Nascido da
implosão do sistema partidário corrupto de Itália, Silvio Berlusconi parecia ser o político de uma nova era. Eu próprio julguei que assim fosse. Uma era em que
os homens do dinheiro metessem a mão na massa e tomassem, eles próprios,
as rédeas do poder. O primeiro-ministro italiano criou um
partido à imagem e semelhança das suas empresas. Sem qualquer democracia interna, os candidatos, fossem eles gestores intermédios ou bombásticas apresentadoras de televisão, eram escolhidos com a mesma lógica que um departamento de recursos humanos escolhe os seus quadros e os promove. Sempre
garantido a obediência ao chefe.
Berlusconi tinha
máquina de propaganda com a qual qualquer político populista sonha. O
quase monopólio das televisões e um enorme poder na imprensa e na indústria editorial e de entretenimento garantiu
anos de alheamento e estupidificação da política italiana. E nesse mundo virtual que ele criou a sua aberrante figura passava a parecer aceitável. Ele vivia para o show que ele próprio produzia para o País. E,
com o poder político nas mãos, adaptava o Estado às suas próprias necessidades empresariais e pessoais, mudando leis para fugir a processos por corrupção ou para impedir qualquer ação contra o seu monopólio.
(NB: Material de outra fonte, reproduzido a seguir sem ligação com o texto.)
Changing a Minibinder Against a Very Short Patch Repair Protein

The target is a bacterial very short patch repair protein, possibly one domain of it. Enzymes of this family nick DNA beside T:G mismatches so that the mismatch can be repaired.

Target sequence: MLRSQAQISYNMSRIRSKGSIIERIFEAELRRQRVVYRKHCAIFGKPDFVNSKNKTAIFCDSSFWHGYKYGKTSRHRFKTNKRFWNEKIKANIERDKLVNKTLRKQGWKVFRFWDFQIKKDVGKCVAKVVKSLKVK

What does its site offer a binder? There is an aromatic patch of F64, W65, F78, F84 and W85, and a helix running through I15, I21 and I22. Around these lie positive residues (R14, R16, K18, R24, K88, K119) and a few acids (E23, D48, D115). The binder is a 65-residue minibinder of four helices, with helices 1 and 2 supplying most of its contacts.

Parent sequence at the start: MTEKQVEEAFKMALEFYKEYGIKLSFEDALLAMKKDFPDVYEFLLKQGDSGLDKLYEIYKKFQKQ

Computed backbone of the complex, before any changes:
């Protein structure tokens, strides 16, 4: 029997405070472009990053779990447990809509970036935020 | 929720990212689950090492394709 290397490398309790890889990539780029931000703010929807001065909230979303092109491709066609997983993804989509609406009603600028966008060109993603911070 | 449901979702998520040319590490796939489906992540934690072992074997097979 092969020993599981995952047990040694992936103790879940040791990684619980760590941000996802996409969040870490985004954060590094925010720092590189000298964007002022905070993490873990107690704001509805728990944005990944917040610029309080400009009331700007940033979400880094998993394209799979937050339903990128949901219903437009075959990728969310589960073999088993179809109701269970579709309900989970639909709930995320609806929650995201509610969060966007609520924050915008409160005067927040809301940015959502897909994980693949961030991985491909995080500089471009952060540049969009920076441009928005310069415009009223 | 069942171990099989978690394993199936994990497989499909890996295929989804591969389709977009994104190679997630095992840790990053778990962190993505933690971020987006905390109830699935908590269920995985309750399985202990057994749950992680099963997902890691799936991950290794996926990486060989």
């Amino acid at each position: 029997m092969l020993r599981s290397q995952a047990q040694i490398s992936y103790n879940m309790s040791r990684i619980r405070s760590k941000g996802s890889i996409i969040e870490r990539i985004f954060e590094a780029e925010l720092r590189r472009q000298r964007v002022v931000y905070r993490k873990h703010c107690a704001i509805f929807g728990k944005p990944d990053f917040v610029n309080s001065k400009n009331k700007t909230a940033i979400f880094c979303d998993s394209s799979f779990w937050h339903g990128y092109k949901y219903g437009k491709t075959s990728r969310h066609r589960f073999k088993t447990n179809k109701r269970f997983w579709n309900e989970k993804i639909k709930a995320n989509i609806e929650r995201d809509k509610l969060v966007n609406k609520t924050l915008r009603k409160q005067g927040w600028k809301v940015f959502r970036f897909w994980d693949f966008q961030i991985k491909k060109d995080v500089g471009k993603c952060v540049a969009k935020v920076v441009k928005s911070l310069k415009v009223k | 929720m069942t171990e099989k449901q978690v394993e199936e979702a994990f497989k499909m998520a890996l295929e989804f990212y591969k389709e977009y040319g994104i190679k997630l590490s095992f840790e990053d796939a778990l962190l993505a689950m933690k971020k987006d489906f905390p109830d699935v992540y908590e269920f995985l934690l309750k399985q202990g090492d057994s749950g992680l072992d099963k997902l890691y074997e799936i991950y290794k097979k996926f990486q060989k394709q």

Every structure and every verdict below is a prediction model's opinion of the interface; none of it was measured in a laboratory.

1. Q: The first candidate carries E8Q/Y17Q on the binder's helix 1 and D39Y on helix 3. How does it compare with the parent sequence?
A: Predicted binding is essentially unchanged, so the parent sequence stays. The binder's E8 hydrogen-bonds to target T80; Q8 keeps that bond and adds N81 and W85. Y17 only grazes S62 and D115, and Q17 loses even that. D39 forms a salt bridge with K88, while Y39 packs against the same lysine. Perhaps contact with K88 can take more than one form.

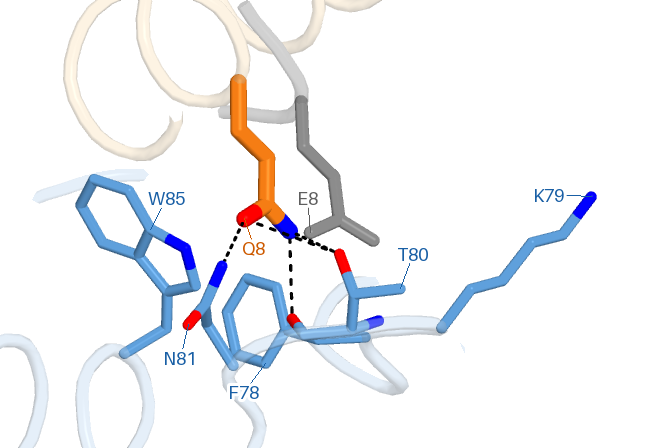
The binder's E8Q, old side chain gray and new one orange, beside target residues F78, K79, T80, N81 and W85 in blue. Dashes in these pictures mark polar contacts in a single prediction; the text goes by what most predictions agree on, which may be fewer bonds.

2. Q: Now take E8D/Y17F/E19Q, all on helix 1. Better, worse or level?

Escapou a tudo. E até os escândalos sexuais, numa Itália católica e conservadora, não lhe custaram a carreira política.
Mas Berlusconi pode cair. Não será a
oposição de esquerda a derrubá-lo. Nem a
contestação e os sindicatos. Nem a
comunicação social. Nem ele próprio. Tudo isso são
forças do passado. De um tempo em que o poder político esperava ter o apoio do povo. De um tempo em que o
poder económico tinha rosto. Afinal, Berlusconi representa
o fim de uma era. E a sua queda é o virar de página.
Foram os mercados que o fizeram cair. Que
fazem cair, um a um, os governantes da Europa. Para os
substituir por tecnocratas que "façam o que ter de ser feito". Não precisam de carisma, porque não precisam da simpatia povo.
Têm as suas dívidas. O devedor, resignado, acata ordens. Os
mercados têm os juros e o crédito e as agências de notação. Chega-lhes.
Dispensam a democracia. Mesmo aquela que escolhe magnatas da comunicação social para primeiros-ministros.
O tempo em que Citizen Ken tinha o mundo a seus pés acabou. A
manipulação da democracia já não é necessária. Porque a democracia está suspensa. O populismo já não tem qualquer utilidade. Porque
o povo não tem voto na matéria. Os mercados ditam a lei. Isso chega.